A antipatia com que os círculos divorcistas encaram a perspectiva de um referendum comenta o documento de Covadonga "constitui de si uma prova patente de que existe uma poderosa posição antidivorcista arraigada em toda a população". Nessas condições, bastaria que a Conferência Episcopal Espanhola, em conjunto, assumisse uma posição clara e definidamente contrária ao divórcio, para que este não fosse introduzido na legislação.
Covadonga observa, entretanto, que, "nos vários pronunciamentos que fez sobre o assunto, com vistas a evitar confronto aberto com parlamentares, a Conferência Episcopal absteve-se de urna afirmação nítida contra o divórcio, na qual apelasse para a irreformabilidade do Direito Natural".
O manifesto transcreve extensamente manifestações individuais mais incisivas de diversos Prelados hispânicos, condenando o divórcio. Mas ressalta também a ausência, por parte do Episcopado tomado como um todo, de uma atitude clara, categórica e de larga repercussão, a esse respeito.

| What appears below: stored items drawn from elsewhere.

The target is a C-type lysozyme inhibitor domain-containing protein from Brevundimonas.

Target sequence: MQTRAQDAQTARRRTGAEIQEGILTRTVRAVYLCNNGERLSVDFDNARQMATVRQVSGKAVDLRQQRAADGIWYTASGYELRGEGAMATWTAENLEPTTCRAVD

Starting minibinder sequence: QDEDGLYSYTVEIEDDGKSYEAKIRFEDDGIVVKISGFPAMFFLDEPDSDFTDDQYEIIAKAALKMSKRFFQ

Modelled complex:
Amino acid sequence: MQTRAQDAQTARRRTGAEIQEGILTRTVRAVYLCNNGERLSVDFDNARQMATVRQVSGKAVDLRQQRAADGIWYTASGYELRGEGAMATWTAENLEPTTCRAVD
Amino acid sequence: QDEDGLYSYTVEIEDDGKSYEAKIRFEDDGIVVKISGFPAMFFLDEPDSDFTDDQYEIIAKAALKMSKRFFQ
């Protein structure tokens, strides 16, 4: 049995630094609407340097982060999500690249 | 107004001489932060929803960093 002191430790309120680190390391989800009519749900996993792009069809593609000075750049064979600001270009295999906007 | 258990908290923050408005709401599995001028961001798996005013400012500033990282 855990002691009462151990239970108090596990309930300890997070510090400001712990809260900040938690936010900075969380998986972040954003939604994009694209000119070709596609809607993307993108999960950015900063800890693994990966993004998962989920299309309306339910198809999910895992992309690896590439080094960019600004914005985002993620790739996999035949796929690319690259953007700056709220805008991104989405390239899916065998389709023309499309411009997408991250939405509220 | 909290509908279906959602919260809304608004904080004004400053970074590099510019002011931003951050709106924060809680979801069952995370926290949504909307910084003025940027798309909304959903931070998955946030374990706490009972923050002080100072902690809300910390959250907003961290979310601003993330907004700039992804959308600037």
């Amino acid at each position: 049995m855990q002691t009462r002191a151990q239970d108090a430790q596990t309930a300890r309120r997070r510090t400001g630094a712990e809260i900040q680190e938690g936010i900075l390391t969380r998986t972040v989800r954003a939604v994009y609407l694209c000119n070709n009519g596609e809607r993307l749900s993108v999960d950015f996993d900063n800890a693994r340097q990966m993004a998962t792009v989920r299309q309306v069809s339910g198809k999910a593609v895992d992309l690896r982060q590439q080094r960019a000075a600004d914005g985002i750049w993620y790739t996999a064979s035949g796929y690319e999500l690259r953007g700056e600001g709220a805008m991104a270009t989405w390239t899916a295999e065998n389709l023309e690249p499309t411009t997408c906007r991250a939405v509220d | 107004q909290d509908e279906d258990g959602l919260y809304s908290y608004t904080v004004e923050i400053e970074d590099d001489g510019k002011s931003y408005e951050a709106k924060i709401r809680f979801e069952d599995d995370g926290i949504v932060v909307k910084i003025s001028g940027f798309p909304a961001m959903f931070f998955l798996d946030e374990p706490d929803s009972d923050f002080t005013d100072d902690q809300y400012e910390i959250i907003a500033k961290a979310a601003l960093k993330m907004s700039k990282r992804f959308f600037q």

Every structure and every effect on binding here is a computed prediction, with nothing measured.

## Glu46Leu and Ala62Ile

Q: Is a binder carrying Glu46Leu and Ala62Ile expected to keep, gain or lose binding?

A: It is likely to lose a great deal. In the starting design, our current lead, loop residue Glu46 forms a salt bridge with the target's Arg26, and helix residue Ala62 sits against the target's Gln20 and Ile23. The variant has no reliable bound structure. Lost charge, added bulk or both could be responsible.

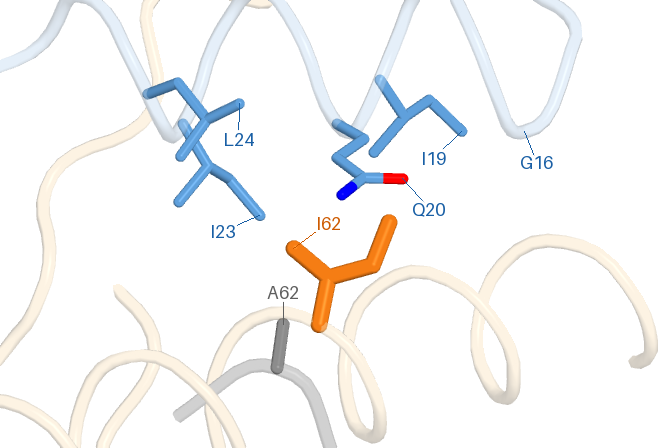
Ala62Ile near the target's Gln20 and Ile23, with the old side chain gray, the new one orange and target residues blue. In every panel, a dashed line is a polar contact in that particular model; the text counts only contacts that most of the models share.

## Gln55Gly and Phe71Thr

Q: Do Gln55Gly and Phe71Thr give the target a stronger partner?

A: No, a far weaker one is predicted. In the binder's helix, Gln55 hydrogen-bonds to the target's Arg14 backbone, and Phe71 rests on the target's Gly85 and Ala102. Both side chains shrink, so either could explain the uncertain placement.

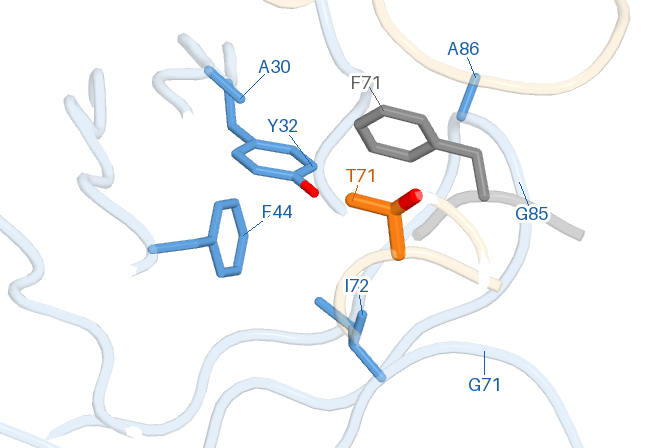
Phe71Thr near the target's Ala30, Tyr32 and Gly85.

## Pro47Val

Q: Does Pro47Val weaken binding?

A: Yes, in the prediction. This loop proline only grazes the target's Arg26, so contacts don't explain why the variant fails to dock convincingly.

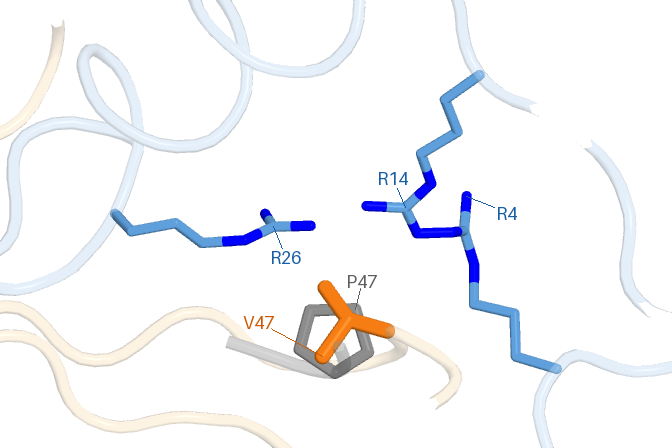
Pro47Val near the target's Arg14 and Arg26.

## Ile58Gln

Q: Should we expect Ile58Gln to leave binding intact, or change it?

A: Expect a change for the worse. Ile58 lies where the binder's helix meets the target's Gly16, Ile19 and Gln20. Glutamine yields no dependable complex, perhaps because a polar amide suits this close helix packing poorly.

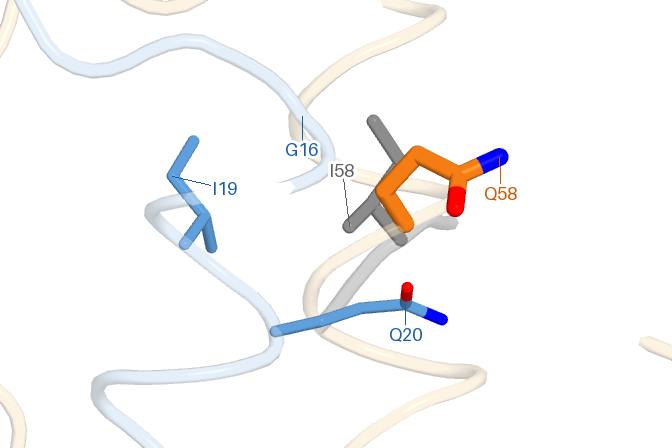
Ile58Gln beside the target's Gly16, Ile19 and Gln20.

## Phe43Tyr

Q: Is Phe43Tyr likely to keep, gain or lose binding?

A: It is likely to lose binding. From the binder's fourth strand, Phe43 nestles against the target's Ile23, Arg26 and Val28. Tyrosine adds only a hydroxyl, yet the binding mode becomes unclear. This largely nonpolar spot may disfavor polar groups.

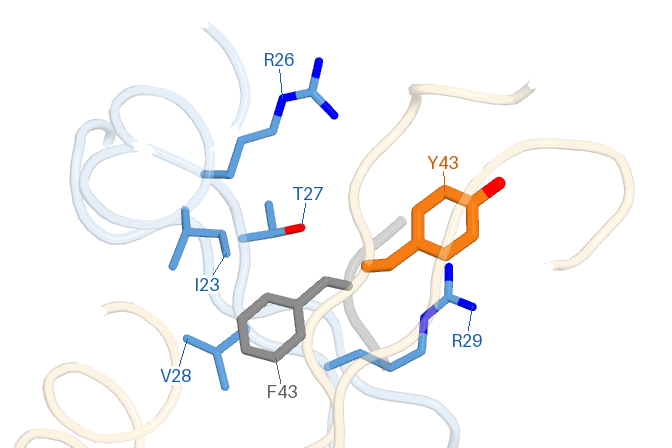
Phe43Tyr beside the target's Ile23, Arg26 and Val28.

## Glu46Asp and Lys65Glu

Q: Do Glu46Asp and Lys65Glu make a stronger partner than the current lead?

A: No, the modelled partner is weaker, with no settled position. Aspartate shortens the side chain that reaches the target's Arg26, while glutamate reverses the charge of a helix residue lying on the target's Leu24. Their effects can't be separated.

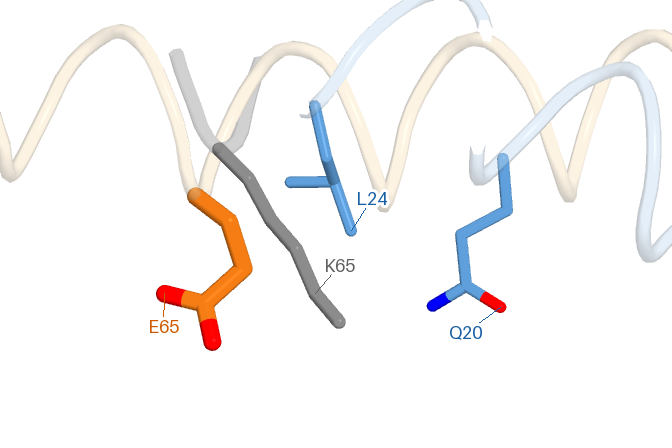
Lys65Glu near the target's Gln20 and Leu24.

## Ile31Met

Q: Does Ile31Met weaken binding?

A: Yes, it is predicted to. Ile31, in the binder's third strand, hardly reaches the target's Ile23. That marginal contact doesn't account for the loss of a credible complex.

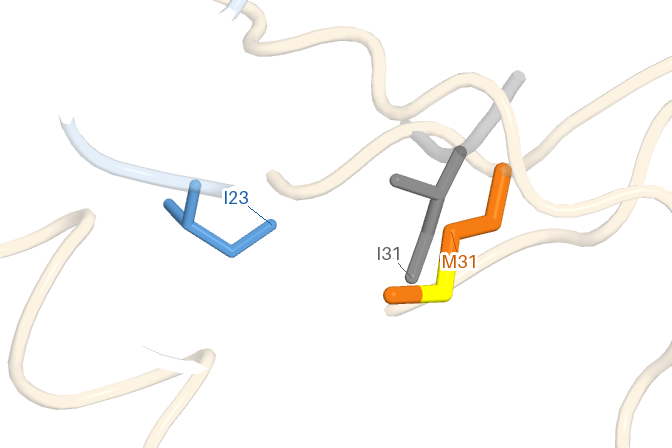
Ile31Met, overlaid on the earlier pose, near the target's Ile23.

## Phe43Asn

Conclui o documento: "A Sociedade Cultural Covadonga, em espírito de confiança, aguarda que a Hierarquia espanhola, através da Conferência Episcopal, ouça o brado angustioso de suas ovelhas, que lhe imploram uma tomada de posição salvadora, indispensável para preservar o próprio bem comum da sociedade espanhola".
Há três anos a Sociedade Cultural Covadonga vem combatendo as tentativas de introdução do divórcio na Espanha. Iniciando sua campanha em 21 de janeiro de 1978, aos pés da Virgem do Pilar, em Zaragoza, a associação lançou um apelo contra o divórcio às autoridades e ao público daquela nação ibérica. Sócios e cooperadores de Covadonga, percorreram, a partir de então, praticamente todo o território do país, difundindo 300 mil exemplares do manifesto.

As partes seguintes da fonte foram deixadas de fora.